With the American Iron and Steel Institute (AISI) reporting stable mill output and capacity rates in the U.S., the export situation remains a wild card in the obsolete scrap market.

Overseas mills in Turkey, the Indian subcontinent and even Mexico (a large buyer of Russian steel slabs) are scrambling to understand and work around the impacts of steel output interruptions in Ukraine and U.S. sanctions on Russia following that nation’s invasion of its neighbor.

Both the processor in the Midwest and the Southeast point to the ripple effects of the inability of Russian pig iron to make it to many of its former destinations. “The majority of open market pig iron comes from Ukraine and Russia,” the southeastern processor says. “Many rolling mills also counted on those two countries to provide billet and finished steel. This has shifted demand onto Turkey and other Mediterranean steel producers,” which leads to more scrap demand.

The processor also points out, however, that the overall disruption “has created an energy shortage that is having an impact on those same steel producers.”

In the third week of April, Davis Index is describing Turkish mill overseas scrap buying as “restrained.” The metals information service says in an April 20 news item, “Most mills [are] refraining from buying imported material or even bidding for material in anticipation of achieving lower prices [for] May and June shipments.”

As of April 20, the most recent HMS 1&2 bulk cargo booked FOB (freight on board) from the port of New York traded at $574.75 per ton, down 2.3 percent from the previous booking, according to Davis Index.

In the domestic economy, trade groups representing the nation’s largest users of steel have been remarking on the metal’s rising price throughout the pandemic recovery months of the past year and a half. They are among those who see a definite tie-in to larger concerns about inflation.

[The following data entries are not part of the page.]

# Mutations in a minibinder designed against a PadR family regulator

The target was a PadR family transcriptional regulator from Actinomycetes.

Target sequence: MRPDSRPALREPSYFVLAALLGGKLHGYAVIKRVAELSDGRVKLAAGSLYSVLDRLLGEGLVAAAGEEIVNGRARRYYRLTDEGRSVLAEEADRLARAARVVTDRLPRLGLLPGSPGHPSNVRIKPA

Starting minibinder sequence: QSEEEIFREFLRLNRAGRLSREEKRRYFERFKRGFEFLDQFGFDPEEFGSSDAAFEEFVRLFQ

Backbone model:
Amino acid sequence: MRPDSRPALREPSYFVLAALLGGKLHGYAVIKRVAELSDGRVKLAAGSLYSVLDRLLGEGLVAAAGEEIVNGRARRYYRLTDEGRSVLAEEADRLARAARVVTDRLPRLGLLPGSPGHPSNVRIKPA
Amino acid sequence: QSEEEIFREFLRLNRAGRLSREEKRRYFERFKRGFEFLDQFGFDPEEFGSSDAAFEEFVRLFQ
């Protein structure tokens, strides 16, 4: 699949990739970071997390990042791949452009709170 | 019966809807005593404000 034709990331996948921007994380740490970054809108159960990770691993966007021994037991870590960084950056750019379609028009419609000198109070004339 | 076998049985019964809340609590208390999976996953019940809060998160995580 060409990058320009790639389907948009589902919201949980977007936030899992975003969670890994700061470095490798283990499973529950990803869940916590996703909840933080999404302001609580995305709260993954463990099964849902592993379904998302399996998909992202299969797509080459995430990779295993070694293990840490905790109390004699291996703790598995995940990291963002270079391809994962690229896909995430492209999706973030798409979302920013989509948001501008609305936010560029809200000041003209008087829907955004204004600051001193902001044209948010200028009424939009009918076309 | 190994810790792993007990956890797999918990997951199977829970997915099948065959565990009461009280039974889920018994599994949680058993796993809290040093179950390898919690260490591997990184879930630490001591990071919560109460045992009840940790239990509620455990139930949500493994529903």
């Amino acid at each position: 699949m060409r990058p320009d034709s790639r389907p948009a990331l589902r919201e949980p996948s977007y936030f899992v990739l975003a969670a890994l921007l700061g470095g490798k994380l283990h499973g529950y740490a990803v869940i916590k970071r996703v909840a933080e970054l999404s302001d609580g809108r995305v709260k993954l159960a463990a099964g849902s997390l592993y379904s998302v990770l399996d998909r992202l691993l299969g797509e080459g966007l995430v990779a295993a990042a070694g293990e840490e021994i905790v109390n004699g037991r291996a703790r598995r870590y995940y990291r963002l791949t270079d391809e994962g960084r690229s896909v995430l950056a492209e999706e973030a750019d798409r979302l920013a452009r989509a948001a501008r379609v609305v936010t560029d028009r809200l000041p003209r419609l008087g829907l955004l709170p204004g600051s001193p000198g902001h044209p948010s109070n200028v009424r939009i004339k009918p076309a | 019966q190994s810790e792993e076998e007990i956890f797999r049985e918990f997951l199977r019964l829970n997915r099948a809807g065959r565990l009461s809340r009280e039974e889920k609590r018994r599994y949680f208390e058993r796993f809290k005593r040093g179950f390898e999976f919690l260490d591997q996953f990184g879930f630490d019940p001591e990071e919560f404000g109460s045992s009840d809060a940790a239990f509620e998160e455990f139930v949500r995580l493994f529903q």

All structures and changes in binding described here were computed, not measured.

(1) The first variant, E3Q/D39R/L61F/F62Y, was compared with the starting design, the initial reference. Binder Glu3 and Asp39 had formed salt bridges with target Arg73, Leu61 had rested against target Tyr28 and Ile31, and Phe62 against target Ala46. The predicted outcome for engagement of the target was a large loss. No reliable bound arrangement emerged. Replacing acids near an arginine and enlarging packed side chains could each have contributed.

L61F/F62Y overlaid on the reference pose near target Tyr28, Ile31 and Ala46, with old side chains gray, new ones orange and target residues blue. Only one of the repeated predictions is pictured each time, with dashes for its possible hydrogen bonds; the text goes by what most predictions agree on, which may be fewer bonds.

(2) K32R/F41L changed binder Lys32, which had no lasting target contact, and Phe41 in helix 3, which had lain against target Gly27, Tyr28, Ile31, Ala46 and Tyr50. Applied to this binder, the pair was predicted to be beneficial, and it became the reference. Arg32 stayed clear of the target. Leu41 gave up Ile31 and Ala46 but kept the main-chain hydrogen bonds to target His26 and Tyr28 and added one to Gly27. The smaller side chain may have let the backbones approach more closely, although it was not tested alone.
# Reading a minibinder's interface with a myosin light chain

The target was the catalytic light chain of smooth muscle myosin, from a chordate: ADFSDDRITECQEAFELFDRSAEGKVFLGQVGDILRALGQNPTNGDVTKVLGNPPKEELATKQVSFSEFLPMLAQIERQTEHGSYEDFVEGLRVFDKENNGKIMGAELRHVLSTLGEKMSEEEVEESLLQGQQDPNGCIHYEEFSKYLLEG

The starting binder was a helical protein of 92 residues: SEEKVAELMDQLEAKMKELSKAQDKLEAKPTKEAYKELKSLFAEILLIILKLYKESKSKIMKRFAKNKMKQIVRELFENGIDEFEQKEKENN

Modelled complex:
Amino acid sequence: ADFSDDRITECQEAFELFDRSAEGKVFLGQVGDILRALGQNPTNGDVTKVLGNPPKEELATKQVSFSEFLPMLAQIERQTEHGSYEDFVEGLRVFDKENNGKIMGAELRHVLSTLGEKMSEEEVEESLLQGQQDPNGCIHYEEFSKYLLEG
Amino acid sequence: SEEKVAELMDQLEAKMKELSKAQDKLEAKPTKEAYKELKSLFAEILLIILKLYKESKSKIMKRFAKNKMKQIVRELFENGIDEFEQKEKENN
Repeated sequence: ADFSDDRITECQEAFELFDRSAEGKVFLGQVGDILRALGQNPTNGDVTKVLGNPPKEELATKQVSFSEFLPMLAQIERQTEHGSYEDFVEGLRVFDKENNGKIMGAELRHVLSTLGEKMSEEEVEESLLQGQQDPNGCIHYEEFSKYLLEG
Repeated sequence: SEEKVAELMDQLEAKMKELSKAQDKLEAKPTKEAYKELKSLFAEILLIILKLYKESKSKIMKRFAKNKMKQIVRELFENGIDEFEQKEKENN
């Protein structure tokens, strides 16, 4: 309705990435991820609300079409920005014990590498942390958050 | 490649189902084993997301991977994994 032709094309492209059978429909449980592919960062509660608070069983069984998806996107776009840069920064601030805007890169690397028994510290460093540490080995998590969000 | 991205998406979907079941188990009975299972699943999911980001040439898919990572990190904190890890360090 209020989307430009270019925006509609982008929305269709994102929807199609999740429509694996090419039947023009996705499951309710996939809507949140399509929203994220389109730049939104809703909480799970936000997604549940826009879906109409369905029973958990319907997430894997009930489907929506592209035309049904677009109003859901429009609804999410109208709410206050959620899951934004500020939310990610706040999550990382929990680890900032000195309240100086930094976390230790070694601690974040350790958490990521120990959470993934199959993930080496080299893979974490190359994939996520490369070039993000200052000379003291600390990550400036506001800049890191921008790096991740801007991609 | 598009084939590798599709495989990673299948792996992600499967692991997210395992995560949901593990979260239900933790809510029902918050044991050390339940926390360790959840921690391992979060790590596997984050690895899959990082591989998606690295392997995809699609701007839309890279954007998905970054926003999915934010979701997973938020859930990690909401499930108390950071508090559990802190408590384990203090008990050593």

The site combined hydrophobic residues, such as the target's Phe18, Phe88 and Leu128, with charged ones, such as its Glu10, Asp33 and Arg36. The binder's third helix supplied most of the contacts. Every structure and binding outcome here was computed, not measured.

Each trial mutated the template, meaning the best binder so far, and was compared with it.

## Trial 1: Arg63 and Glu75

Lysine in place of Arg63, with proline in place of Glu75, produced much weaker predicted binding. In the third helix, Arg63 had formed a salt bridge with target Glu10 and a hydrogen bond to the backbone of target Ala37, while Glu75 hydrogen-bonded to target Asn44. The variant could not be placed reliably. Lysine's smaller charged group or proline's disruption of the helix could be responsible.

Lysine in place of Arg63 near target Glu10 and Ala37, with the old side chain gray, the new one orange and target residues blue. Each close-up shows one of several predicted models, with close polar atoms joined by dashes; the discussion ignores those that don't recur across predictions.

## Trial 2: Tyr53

In an early April blog post, John G. Murphy of the Washington-based U.S. Chamber of Commerce says that group’s 2018 prediction that steel tariffs imposed then would “directly harm American manufacturers” were on target. “All of that came to pass,” writes Murphy.

Advocating further rollbacks on Section 232 tariffs, Murphy states, “In addition to these soaring prices, analysts say widespread steel shortages loom. Steel-consuming industries represent about half of all U.S. manufacturers.”

A 2021 comment from Cleveland-Cliffs CEO Lourenco Goncalves could serve as a rejoinder from the steel industry. He said it was about time that “a ton of steel is worth more than a ton of bananas.”